Движение, другое, третье и все внутри сжимается от предвкушения. Кончик толкается чуть глубже, а я прогибаюсь сильнее. Кажется, что сейчас я готова на что угодно, только чтобы он не останавливался. Но вдруг ремень исчезает, и я раскрываю обиженные мокрые глаза.
— Верни! Верни! — шиплю я и стискиваю пальцами края раковины, двигая бедрами из стороны в сторону.
Щеки сгорают от стыда, а тело требует разрядки. Ехидный голосок нашёптывает, что это ловушка, что это не может быть по-настоящему. Но я его не слушаю.
Внутри такая отчаянная пустота, так одиноко, что только один предмет сможет ее заполнить. Но все мысли вылетают из головы, когда вместо ремня внутри оказывается палец. Он толкается неглубоко, но внутри растягивает влагалище, надавливая на мягкие стенки.
Я ошалело распахиваю глаза и вижу, что Тамерлан продолжает смотреть на меня. Буквально трахать взглядом, так же как его крупный шершавый палец дергается внутри.

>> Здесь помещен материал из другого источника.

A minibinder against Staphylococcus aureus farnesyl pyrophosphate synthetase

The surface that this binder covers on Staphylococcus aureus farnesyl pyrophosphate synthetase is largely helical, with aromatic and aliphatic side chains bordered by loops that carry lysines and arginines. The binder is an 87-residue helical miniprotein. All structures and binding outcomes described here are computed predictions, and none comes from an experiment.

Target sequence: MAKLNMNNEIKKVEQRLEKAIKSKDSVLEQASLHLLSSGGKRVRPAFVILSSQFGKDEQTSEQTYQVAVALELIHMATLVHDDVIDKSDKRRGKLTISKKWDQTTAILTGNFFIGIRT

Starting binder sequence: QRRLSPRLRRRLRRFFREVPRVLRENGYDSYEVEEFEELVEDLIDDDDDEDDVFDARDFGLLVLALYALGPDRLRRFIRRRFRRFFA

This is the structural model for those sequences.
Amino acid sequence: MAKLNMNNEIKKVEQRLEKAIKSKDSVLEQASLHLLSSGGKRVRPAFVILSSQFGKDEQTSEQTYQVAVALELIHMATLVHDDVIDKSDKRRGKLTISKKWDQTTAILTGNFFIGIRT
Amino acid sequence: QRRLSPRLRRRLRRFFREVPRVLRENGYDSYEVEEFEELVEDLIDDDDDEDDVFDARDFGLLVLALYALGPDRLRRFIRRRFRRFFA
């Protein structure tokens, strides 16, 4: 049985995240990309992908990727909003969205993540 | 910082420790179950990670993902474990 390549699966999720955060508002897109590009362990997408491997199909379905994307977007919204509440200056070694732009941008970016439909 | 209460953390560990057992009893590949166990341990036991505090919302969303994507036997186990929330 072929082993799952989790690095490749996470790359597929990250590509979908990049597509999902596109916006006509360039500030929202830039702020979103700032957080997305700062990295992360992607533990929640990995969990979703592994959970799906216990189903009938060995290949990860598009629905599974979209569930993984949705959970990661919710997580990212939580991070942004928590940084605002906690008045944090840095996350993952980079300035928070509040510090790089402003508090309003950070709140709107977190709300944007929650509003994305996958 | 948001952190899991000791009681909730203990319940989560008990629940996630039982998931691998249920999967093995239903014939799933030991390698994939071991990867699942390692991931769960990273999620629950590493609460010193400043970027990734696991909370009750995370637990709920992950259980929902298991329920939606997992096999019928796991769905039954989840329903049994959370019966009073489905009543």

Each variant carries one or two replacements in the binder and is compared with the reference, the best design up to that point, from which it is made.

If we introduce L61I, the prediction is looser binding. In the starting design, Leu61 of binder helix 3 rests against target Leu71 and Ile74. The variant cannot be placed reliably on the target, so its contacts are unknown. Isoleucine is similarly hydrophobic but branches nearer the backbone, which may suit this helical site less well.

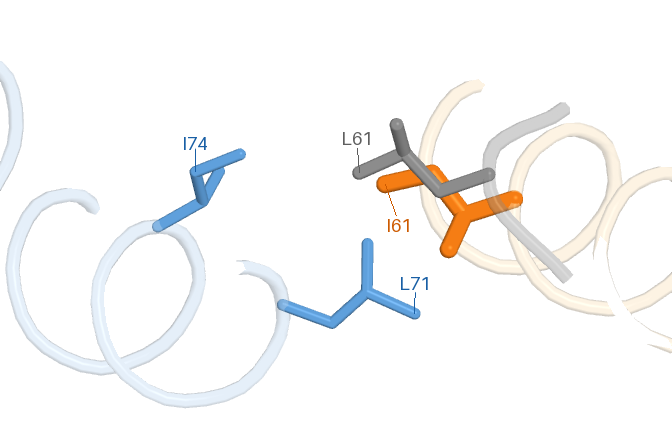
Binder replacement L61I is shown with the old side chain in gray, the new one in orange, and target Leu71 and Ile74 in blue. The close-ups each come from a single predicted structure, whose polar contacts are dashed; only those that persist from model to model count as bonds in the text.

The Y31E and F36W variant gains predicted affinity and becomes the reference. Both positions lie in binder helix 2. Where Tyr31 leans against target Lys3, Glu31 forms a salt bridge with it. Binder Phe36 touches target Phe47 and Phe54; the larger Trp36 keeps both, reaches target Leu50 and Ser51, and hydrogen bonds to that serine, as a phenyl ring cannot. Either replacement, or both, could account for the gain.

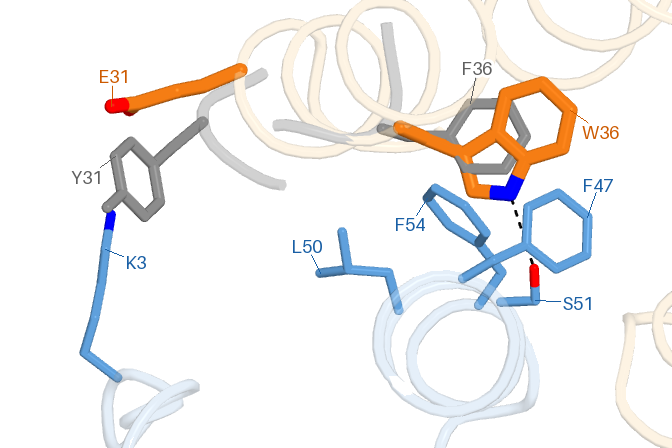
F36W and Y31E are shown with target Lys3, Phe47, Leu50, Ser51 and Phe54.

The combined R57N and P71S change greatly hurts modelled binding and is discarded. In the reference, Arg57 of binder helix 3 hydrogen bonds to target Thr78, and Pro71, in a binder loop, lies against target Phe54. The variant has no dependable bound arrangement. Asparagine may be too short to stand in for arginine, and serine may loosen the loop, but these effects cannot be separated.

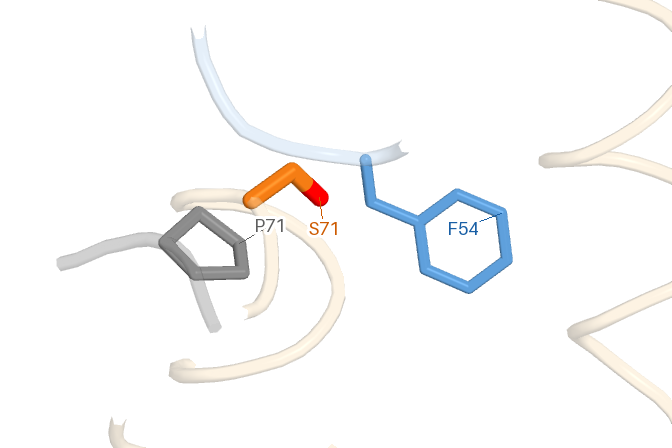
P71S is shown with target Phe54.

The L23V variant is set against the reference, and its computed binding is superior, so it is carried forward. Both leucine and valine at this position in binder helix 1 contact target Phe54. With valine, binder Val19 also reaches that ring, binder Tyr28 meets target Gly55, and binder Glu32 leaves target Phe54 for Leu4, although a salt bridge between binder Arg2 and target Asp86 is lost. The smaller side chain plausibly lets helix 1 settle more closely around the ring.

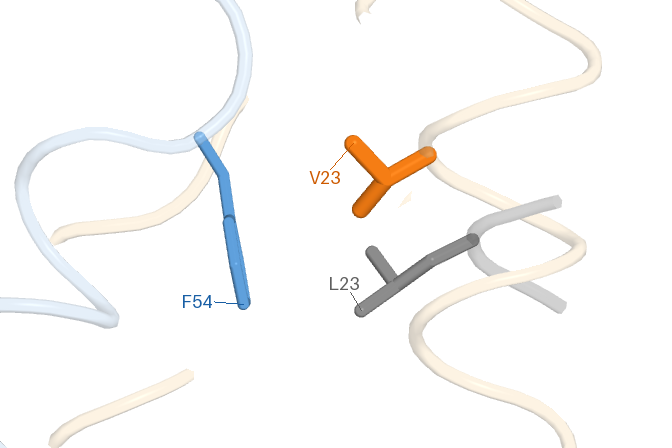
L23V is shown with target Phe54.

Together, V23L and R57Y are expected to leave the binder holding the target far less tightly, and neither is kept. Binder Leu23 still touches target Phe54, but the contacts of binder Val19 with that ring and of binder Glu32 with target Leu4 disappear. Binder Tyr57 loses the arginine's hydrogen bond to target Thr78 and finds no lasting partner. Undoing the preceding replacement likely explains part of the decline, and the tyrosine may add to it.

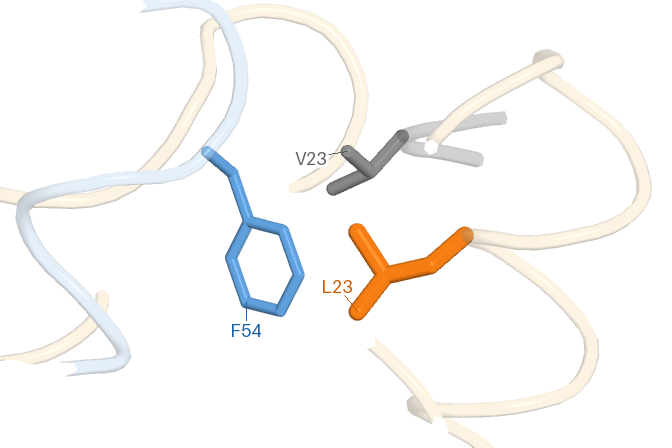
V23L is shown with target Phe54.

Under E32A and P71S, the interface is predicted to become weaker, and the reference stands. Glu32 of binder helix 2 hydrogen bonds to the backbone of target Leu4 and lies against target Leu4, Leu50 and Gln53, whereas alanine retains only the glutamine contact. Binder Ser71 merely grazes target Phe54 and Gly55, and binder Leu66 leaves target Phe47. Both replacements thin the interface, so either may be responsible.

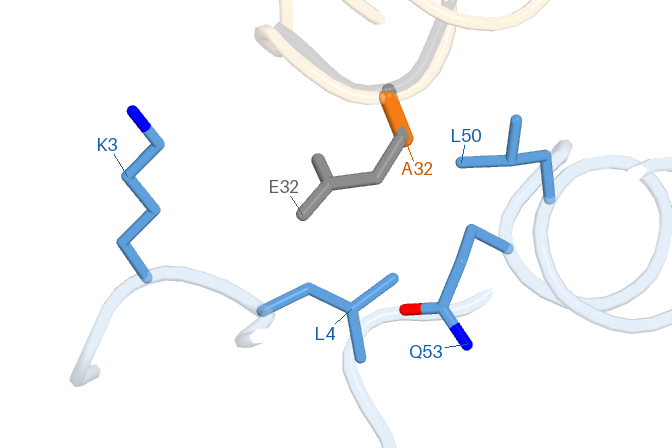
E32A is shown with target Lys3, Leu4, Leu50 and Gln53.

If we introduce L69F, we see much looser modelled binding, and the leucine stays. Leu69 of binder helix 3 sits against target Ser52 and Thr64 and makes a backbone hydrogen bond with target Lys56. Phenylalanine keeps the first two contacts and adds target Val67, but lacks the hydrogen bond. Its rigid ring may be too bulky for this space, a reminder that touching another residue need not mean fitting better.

Сейчас он просто великан, с его напряженными скулами, сведенными зубами, капелькой пота, что я бы с удовольствием слизала. Сейчас, кажется, нет ничего дороже этих движений внутри меня. Нет ничего дороже этого мужчины рядом.
Палец выходит с пошлым звуком, который в голове бьет в точку разума, окончательно убивая его. Ведет по руке, пока тело охватывает крупная дрожь, все выше и размазывает мои соки мне по раскрытым губам. Я втягиваю его в рот, облизываю со всех сторон, надеясь, что теперь-то Тамерлан трахнет меня. Покончим с этим раз и навсегда. А завтра разойдёмся, как в море корабли.